화학공학소재연구정보센터
Biomass & Bioenergy, Vol.13, No.4-5, 201-212, 1997
Predicting sustainability of forest bioenergy production in the face of changing paradigms
Short rotation, even-aged, monoculture, intensively managed bioenergy plantations, which offer the great environmental advantages of providing a renewable energy source and displacing fossil fuels, face a problem. They are increasingly at odds with the environmental movement's paradigm of what forests should be: late successional, long rotation, uneven-aged, partially harvested, with retention of much of the net primary production as soil carbon, snags and coarse woody debris. International pressure to certify forests as being sustainably managed is having a major and generally positive effect on forests managed for conventional forest products.

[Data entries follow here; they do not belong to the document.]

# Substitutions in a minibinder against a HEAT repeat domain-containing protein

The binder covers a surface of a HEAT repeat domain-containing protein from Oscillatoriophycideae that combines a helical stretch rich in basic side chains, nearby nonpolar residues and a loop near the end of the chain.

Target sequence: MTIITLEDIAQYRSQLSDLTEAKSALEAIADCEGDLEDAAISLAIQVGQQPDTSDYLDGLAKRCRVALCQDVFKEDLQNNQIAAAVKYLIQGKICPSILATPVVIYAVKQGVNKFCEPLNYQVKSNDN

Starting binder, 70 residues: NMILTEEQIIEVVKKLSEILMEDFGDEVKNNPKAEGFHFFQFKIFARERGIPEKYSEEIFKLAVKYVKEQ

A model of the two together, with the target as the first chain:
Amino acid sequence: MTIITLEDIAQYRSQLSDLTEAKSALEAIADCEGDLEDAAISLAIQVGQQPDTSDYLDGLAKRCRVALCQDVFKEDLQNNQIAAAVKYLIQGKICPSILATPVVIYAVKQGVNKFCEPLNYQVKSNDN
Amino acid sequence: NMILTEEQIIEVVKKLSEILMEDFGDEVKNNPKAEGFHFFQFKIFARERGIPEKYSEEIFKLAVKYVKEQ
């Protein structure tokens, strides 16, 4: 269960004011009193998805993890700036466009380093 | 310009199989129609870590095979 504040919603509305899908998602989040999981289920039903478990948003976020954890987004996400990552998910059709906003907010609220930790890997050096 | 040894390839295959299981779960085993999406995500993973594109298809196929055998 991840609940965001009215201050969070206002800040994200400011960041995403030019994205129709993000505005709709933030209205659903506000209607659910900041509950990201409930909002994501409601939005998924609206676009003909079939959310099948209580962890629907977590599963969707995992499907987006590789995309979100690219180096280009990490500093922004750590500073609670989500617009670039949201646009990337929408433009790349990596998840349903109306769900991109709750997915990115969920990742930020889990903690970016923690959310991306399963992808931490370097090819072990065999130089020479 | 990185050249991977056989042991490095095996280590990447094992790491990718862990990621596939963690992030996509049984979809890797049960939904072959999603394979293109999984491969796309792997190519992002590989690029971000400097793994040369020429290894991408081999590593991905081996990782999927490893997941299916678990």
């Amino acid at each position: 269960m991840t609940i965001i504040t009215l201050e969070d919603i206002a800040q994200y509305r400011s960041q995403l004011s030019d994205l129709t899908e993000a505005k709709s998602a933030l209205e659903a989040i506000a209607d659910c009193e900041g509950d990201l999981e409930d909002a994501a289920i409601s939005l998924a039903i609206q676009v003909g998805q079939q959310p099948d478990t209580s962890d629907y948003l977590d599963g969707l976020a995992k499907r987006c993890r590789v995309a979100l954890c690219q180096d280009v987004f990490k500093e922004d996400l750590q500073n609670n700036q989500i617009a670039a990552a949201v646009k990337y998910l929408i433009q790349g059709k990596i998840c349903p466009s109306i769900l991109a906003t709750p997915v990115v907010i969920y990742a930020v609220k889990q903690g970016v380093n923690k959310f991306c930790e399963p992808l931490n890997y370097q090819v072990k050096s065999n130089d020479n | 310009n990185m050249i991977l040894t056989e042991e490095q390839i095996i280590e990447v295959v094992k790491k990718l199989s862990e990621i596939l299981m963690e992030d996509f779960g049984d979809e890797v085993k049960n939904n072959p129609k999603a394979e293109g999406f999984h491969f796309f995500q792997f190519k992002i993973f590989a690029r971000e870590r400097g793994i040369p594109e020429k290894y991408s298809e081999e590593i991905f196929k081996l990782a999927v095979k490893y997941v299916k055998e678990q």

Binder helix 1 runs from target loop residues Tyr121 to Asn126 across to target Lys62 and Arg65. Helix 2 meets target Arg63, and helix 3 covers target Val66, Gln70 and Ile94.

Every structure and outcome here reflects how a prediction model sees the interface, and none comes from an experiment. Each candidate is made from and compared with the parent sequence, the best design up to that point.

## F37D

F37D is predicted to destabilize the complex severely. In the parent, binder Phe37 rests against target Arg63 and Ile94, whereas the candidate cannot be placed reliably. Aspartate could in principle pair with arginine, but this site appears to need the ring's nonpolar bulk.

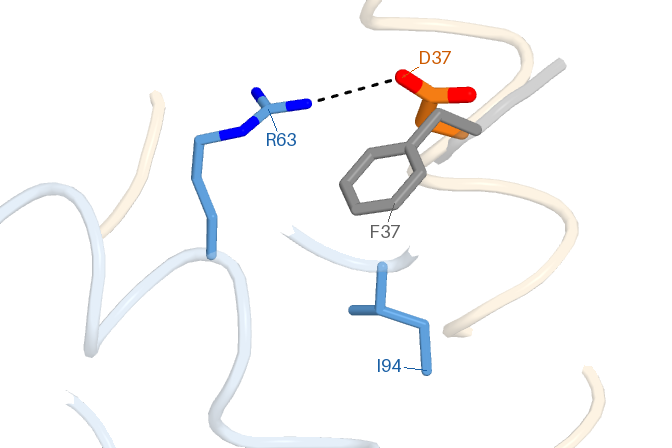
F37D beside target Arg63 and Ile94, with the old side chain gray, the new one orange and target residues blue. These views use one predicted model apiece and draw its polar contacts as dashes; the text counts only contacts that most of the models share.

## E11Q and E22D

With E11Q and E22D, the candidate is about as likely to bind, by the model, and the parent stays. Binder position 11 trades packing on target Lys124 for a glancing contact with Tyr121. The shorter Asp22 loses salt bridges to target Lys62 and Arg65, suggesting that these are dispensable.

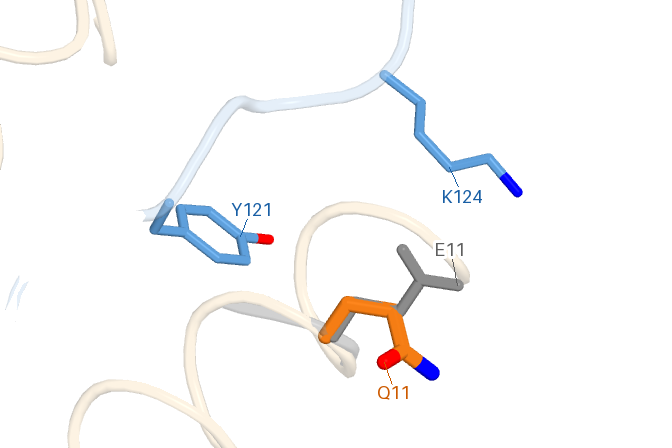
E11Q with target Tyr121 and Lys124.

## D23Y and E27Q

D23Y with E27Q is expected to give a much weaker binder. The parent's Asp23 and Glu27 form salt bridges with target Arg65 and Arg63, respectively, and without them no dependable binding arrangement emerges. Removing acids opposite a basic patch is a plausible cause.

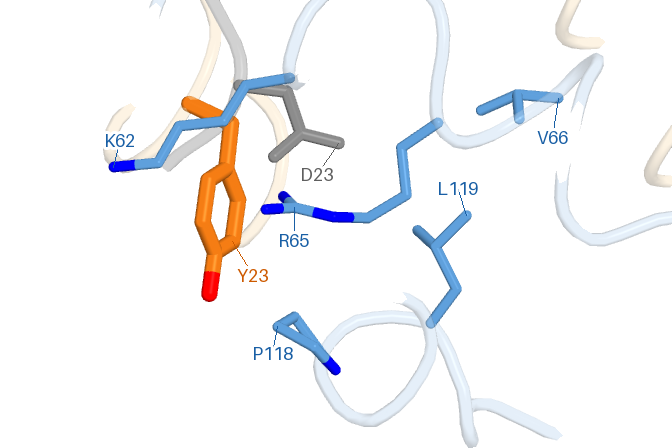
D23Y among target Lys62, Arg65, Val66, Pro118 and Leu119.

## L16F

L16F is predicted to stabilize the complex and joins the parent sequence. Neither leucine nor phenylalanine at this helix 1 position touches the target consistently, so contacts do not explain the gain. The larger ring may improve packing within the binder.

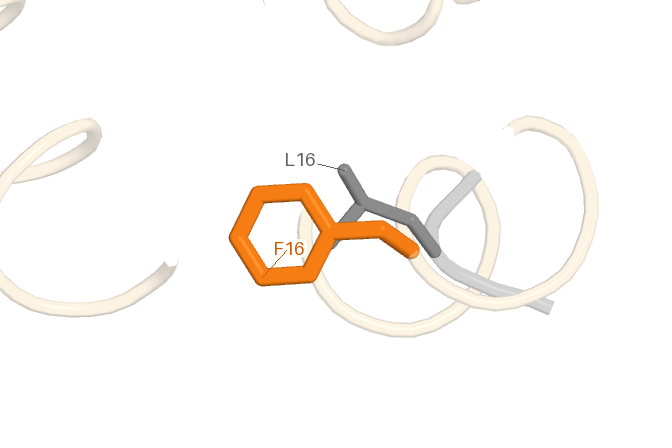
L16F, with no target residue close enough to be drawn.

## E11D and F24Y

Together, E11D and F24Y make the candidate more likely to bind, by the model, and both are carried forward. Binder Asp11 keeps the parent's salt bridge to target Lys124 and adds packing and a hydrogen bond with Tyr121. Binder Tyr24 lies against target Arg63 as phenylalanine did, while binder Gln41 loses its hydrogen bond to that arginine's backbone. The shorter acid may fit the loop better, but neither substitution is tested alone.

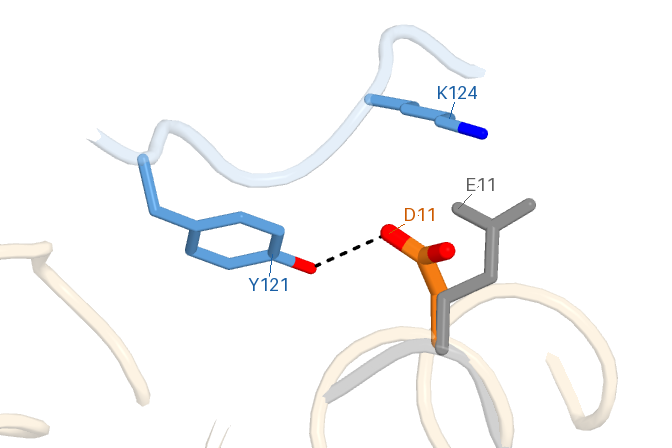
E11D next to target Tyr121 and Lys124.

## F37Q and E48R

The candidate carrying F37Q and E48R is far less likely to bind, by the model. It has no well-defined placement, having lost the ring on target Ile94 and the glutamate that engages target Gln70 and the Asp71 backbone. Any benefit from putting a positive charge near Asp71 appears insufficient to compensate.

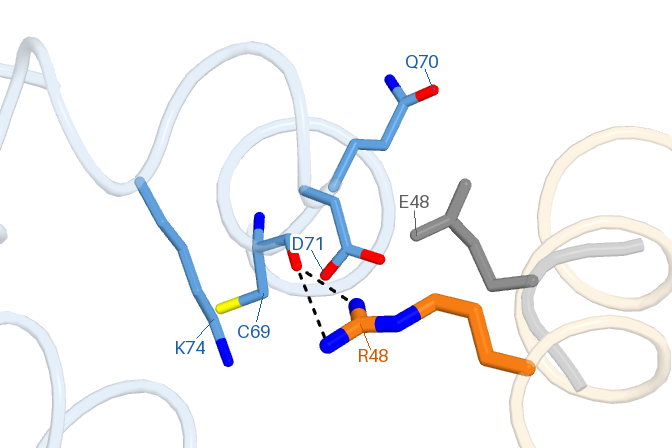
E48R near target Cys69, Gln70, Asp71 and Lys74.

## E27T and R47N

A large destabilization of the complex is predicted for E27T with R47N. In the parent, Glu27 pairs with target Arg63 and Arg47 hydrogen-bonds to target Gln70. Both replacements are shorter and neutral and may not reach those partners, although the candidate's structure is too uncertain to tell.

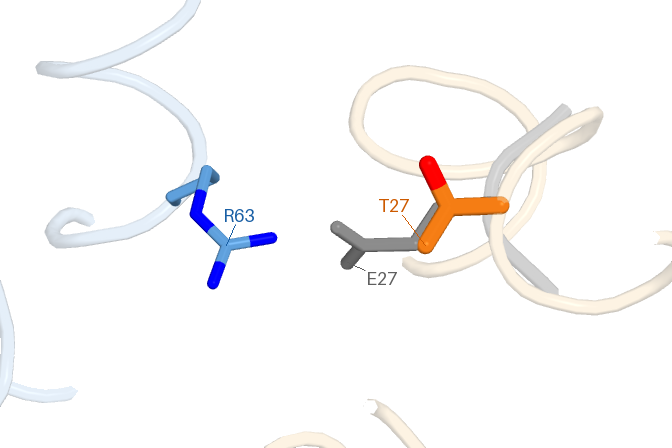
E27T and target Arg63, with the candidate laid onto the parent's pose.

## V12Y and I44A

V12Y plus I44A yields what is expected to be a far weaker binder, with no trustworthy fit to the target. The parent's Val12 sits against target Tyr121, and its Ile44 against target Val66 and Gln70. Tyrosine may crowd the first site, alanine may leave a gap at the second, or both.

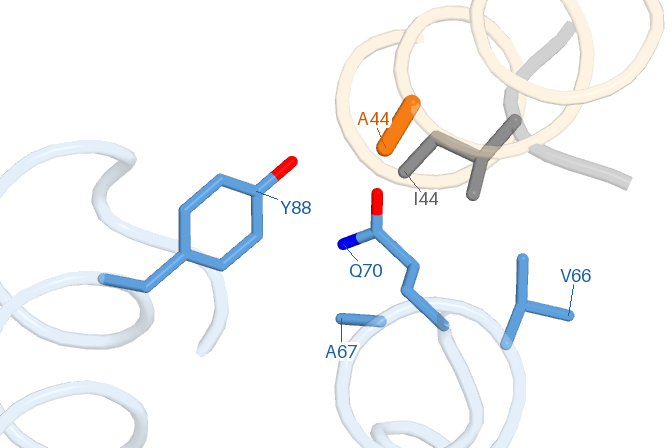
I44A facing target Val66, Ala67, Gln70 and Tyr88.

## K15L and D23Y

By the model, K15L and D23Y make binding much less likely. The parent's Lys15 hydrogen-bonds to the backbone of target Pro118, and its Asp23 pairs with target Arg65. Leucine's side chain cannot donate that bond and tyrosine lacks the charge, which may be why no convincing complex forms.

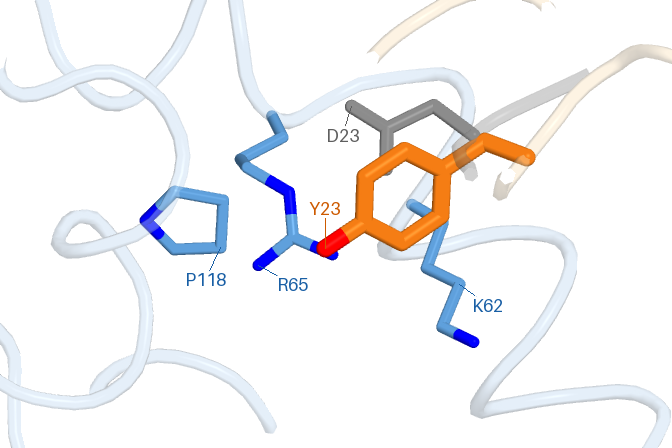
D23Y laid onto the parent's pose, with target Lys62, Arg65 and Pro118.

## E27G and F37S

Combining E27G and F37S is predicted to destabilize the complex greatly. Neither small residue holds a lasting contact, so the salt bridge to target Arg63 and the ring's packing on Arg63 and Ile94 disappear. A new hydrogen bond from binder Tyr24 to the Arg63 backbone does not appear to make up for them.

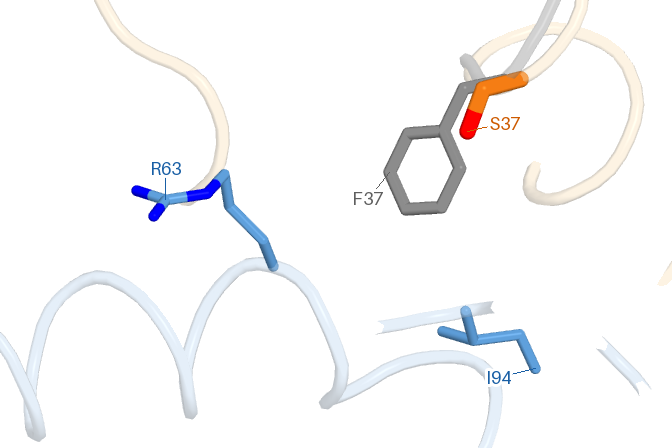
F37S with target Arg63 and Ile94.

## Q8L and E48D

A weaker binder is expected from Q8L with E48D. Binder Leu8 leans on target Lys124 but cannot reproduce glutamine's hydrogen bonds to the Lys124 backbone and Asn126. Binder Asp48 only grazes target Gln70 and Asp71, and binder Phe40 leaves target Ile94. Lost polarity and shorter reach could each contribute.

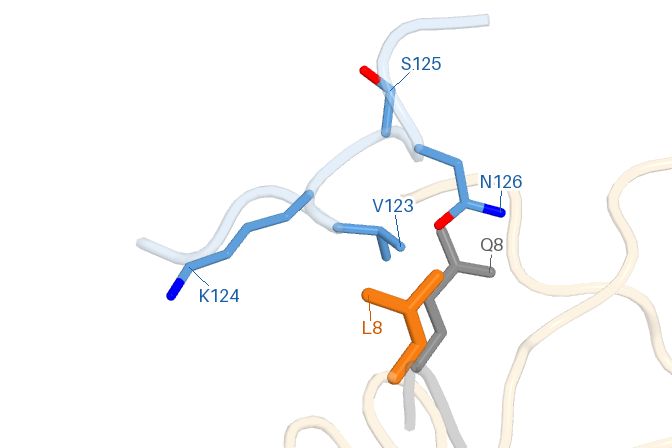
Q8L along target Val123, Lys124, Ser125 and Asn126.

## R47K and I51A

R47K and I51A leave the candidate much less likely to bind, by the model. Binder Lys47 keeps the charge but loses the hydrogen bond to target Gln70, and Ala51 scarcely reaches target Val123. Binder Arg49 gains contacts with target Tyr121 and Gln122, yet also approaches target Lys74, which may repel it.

But if this movement expands to encompass bioenergy forests, these alternative energy production systems will Face new challenges: how to maintain the efficiency of the systems while at the same time satisfying "criteria and indicators" that are being established to define "sustainability". Methods by which the sustainability of bioenergy systems can be predicted are discussed, and it is concluded that multi-value, ecologically-based ecosystem management models of the hybrid simulation type will be needed to design sustainable management systems that will satisfy the emerging set of criteria and indicators of sustainability. The second and third generation hybrid simulation models FORECAST and FORCEE, which had their origins in the FORCYTE models developed specifically to evaluate the sustainability of bioenergy plantations, are briefly reviewed. It is concluded that strategies that combine biological and technological approaches, which conserve soil organic matter and nutrients, and which utilize organic wastes will have the greatest chance of attaining sustainability.